*** Material for this exercise

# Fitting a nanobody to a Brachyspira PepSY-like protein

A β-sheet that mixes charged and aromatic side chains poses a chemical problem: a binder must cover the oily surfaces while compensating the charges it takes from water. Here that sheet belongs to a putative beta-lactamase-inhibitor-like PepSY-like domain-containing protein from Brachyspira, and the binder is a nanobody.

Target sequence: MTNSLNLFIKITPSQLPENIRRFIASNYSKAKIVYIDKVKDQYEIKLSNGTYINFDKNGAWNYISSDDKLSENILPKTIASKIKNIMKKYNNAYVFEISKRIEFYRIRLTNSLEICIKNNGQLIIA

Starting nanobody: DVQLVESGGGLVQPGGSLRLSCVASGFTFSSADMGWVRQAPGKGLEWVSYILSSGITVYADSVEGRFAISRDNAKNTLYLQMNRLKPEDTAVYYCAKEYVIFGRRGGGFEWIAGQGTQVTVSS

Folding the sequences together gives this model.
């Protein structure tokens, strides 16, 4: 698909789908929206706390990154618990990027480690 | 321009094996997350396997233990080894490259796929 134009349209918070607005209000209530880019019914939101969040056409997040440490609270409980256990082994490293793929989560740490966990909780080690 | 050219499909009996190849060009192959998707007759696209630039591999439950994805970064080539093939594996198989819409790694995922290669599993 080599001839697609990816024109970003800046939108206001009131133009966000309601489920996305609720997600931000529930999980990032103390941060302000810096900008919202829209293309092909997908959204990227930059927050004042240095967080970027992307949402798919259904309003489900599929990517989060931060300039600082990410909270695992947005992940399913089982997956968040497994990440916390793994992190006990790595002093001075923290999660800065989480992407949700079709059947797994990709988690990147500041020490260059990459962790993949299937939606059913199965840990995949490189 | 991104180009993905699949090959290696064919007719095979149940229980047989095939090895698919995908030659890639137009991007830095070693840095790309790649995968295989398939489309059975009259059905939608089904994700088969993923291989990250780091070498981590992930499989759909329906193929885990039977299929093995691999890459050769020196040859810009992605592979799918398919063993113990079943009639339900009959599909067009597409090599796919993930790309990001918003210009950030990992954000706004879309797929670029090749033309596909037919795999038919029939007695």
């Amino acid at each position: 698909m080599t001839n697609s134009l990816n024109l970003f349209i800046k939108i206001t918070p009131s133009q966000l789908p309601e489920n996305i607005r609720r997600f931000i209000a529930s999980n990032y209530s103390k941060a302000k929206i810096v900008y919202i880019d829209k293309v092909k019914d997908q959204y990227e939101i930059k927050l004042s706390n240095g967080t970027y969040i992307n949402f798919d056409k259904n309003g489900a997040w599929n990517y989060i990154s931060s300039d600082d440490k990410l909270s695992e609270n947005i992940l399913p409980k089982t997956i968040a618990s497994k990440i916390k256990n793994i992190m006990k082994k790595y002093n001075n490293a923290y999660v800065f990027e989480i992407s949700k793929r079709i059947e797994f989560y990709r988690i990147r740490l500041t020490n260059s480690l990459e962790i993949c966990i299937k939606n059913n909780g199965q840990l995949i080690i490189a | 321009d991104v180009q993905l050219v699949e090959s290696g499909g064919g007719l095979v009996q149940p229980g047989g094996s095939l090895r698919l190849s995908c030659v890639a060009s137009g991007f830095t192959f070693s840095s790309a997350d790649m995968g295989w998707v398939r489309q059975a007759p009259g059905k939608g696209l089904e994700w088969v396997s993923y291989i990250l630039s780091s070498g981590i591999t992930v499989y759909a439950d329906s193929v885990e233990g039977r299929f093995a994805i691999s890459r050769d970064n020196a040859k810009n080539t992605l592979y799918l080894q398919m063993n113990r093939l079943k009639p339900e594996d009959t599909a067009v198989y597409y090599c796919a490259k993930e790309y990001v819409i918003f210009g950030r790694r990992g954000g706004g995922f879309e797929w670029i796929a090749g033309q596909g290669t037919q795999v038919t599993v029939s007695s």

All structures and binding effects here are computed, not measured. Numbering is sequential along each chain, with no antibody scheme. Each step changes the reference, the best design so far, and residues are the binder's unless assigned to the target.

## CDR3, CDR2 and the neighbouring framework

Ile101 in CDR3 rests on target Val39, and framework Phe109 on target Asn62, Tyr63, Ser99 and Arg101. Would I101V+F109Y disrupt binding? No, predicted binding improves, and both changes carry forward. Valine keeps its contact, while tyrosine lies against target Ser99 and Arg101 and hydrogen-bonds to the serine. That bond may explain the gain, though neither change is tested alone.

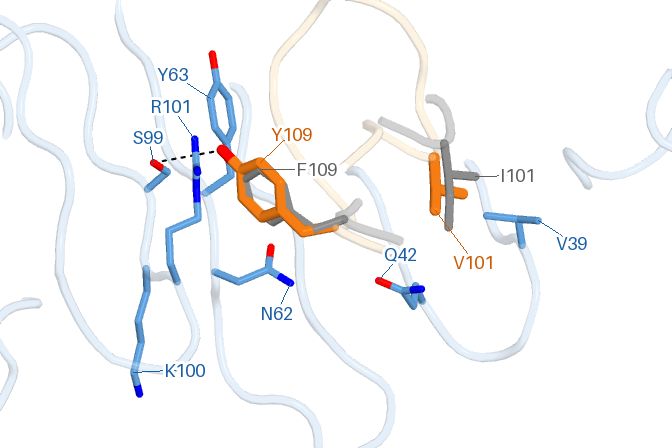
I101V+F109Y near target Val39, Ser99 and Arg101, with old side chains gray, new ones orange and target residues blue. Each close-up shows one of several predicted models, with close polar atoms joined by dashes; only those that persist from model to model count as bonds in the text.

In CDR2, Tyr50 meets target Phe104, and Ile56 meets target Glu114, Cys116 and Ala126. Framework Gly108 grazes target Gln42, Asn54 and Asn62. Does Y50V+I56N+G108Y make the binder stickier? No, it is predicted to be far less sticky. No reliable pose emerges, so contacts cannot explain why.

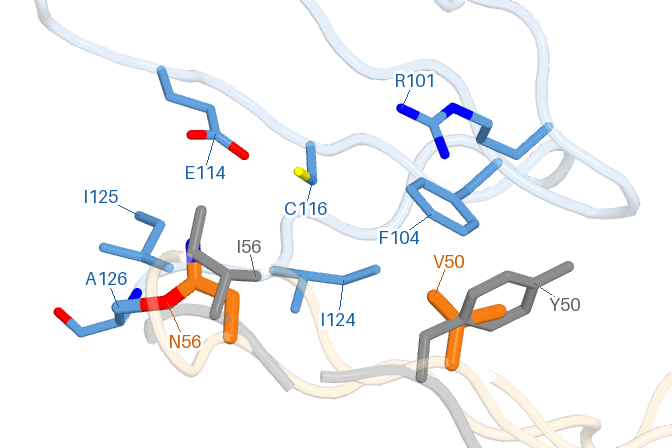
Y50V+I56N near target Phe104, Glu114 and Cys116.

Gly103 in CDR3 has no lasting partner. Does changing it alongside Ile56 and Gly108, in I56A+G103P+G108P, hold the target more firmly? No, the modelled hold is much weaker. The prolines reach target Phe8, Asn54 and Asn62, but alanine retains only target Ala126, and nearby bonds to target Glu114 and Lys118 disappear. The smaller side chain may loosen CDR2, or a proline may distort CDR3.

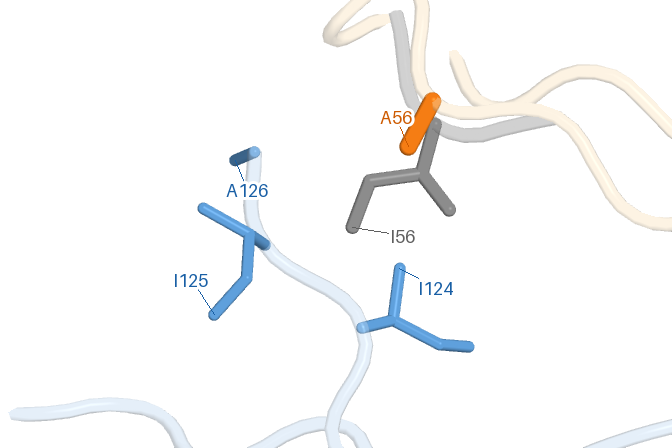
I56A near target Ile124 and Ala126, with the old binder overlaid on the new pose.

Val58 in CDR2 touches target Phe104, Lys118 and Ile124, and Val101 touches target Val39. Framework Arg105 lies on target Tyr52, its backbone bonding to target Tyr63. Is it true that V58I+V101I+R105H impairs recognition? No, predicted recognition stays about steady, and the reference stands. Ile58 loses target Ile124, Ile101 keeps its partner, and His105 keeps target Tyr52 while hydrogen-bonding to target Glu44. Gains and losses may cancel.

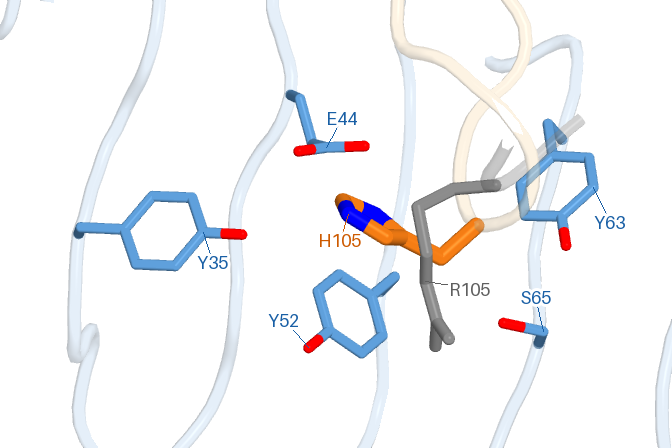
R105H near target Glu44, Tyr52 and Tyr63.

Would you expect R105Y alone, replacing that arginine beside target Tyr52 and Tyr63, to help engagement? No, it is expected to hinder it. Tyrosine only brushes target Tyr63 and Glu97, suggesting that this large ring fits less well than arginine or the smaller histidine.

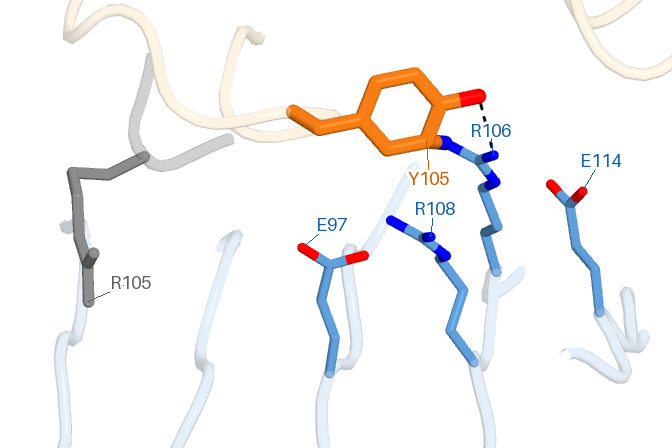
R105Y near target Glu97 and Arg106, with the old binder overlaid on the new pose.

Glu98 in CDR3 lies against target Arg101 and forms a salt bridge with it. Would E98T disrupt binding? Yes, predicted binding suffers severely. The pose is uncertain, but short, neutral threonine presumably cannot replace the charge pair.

******

■ **What you should do**
Your output should be the full set of entries above, restated word for word and free of pictures.

■ **Result of the exercise**
# Fitting a nanobody to a Brachyspira PepSY-like protein

A β-sheet that mixes charged and aromatic side chains poses a chemical problem: a binder must cover the oily surfaces while compensating the charges it takes from water. Here that sheet belongs to a putative beta-lactamase-inhibitor-like PepSY-like domain-containing protein from Brachyspira, and the binder is a nanobody.

Target sequence: MTNSLNLFIKITPSQLPENIRRFIASNYSKAKIVYIDKVKDQYEIKLSNGTYINFDKNGAWNYISSDDKLSENILPKTIASKIKNIMKKYNNAYVFEISKRIEFYRIRLTNSLEICIKNNGQLIIA

Starting nanobody: DVQLVESGGGLVQPGGSLRLSCVASGFTFSSADMGWVRQAPGKGLEWVSYILSSGITVYADSVEGRFAISRDNAKNTLYLQMNRLKPEDTAVYYCAKEYVIFGRRGGGFEWIAGQGTQVTVSS

Folding the sequences together gives this model.
């Protein structure tokens, strides 16, 4: 698909789908929206706390990154618990990027480690 | 321009094996997350396997233990080894490259796929 134009349209918070607005209000209530880019019914939101969040056409997040440490609270409980256990082994490293793929989560740490966990909780080690 | 050219499909009996190849060009192959998707007759696209630039591999439950994805970064080539093939594996198989819409790694995922290669599993 080599001839697609990816024109970003800046939108206001009131133009966000309601489920996305609720997600931000529930999980990032103390941060302000810096900008919202829209293309092909997908959204990227930059927050004042240095967080970027992307949402798919259904309003489900599929990517989060931060300039600082990410909270695992947005992940399913089982997956968040497994990440916390793994992190006990790595002093001075923290999660800065989480992407949700079709059947797994990709988690990147500041020490260059990459962790993949299937939606059913199965840990995949490189 | 991104180009993905699949090959290696064919007719095979149940229980047989095939090895698919995908030659890639137009991007830095070693840095790309790649995968295989398939489309059975009259059905939608089904994700088969993923291989990250780091070498981590992930499989759909329906193929885990039977299929093995691999890459050769020196040859810009992605592979799918398919063993113990079943009639339900009959599909067009597409090599796919993930790309990001918003210009950030990992954000706004879309797929670029090749033309596909037919795999038919029939007695």
């Amino acid at each position: 698909m080599t001839n697609s134009l990816n024109l970003f349209i800046k939108i206001t918070p009131s133009q966000l789908p309601e489920n996305i607005r609720r997600f931000i209000a529930s999980n990032y209530s103390k941060a302000k929206i810096v900008y919202i880019d829209k293309v092909k019914d997908q959204y990227e939101i930059k927050l004042s706390n240095g967080t970027y969040i992307n949402f798919d056409k259904n309003g489900a997040w599929n990517y989060i990154s931060s300039d600082d440490k990410l909270s695992e609270n947005i992940l399913p409980k089982t997956i968040a618990s497994k990440i916390k256990n793994i992190m006990k082994k790595y002093n001075n490293a923290y999660v800065f990027e989480i992407s949700k793929r079709i059947e797994f989560y990709r988690i990147r740490l500041t020490n260059s480690l990459e962790i993949c966990i299937k939606n059913n909780g199965q840990l995949i080690i490189a | 321009d991104v180009q993905l050219v699949e090959s290696g499909g064919g007719l095979v009996q149940p229980g047989g094996s095939l090895r698919l190849s995908c030659v890639a060009s137009g991007f830095t192959f070693s840095s790309a997350d790649m995968g295989w998707v398939r489309q059975a007759p009259g059905k939608g696209l089904e994700w088969v396997s993923y291989i990250l630039s780091s070498g981590i591999t992930v499989y759909a439950d329906s193929v885990e233990g039977r299929f093995a994805i691999s890459r050769d970064n020196a040859k810009n080539t992605l592979y799918l080894q398919m063993n113990r093939l079943k009639p339900e594996d009959t599909a067009v198989y597409y090599c796919a490259k993930e790309y990001v819409i918003f210009g950030r790694r990992g954000g706004g995922f879309e797929w670029i796929a090749g033309q596909g290669t037919q795999v038919t599993v029939s007695s």

All structures and binding effects here are computed, not measured. Numbering is sequential along each chain, with no antibody scheme. Each step changes the reference, the best design so far, and residues are the binder's unless assigned to the target.

## CDR3, CDR2 and the neighbouring framework

Ile101 in CDR3 rests on target Val39, and framework Phe109 on target Asn62, Tyr63, Ser99 and Arg101. Would I101V+F109Y disrupt binding? No, predicted binding improves, and both changes carry forward. Valine keeps its contact, while tyrosine lies against target Ser99 and Arg101 and hydrogen-bonds to the serine. That bond may explain the gain, though neither change is tested alone.

I101V+F109Y near target Val39, Ser99 and Arg101, with old side chains gray, new ones orange and target residues blue. Each close-up shows one of several predicted models, with close polar atoms joined by dashes; only those that persist from model to model count as bonds in the text.

In CDR2, Tyr50 meets target Phe104, and Ile56 meets target Glu114, Cys116 and Ala126. Framework Gly108 grazes target Gln42, Asn54 and Asn62. Does Y50V+I56N+G108Y make the binder stickier? No, it is predicted to be far less sticky. No reliable pose emerges, so contacts cannot explain why.

Y50V+I56N near target Phe104, Glu114 and Cys116.

Gly103 in CDR3 has no lasting partner. Does changing it alongside Ile56 and Gly108, in I56A+G103P+G108P, hold the target more firmly? No, the modelled hold is much weaker. The prolines reach target Phe8, Asn54 and Asn62, but alanine retains only target Ala126, and nearby bonds to target Glu114 and Lys118 disappear. The smaller side chain may loosen CDR2, or a proline may distort CDR3.

I56A near target Ile124 and Ala126, with the old binder overlaid on the new pose.

Val58 in CDR2 touches target Phe104, Lys118 and Ile124, and Val101 touches target Val39. Framework Arg105 lies on target Tyr52, its backbone bonding to target Tyr63. Is it true that V58I+V101I+R105H impairs recognition? No, predicted recognition stays about steady, and the reference stands. Ile58 loses target Ile124, Ile101 keeps its partner, and His105 keeps target Tyr52 while hydrogen-bonding to target Glu44. Gains and losses may cancel.

R105H near target Glu44, Tyr52 and Tyr63.

Would you expect R105Y alone, replacing that arginine beside target Tyr52 and Tyr63, to help engagement? No, it is expected to hinder it. Tyrosine only brushes target Tyr63 and Glu97, suggesting that this large ring fits less well than arginine or the smaller histidine.

R105Y near target Glu97 and Arg106, with the old binder overlaid on the new pose.

Glu98 in CDR3 lies against target Arg101 and forms a salt bridge with it. Would E98T disrupt binding? Yes, predicted binding suffers severely. The pose is uncertain, but short, neutral threonine presumably cannot replace the charge pair.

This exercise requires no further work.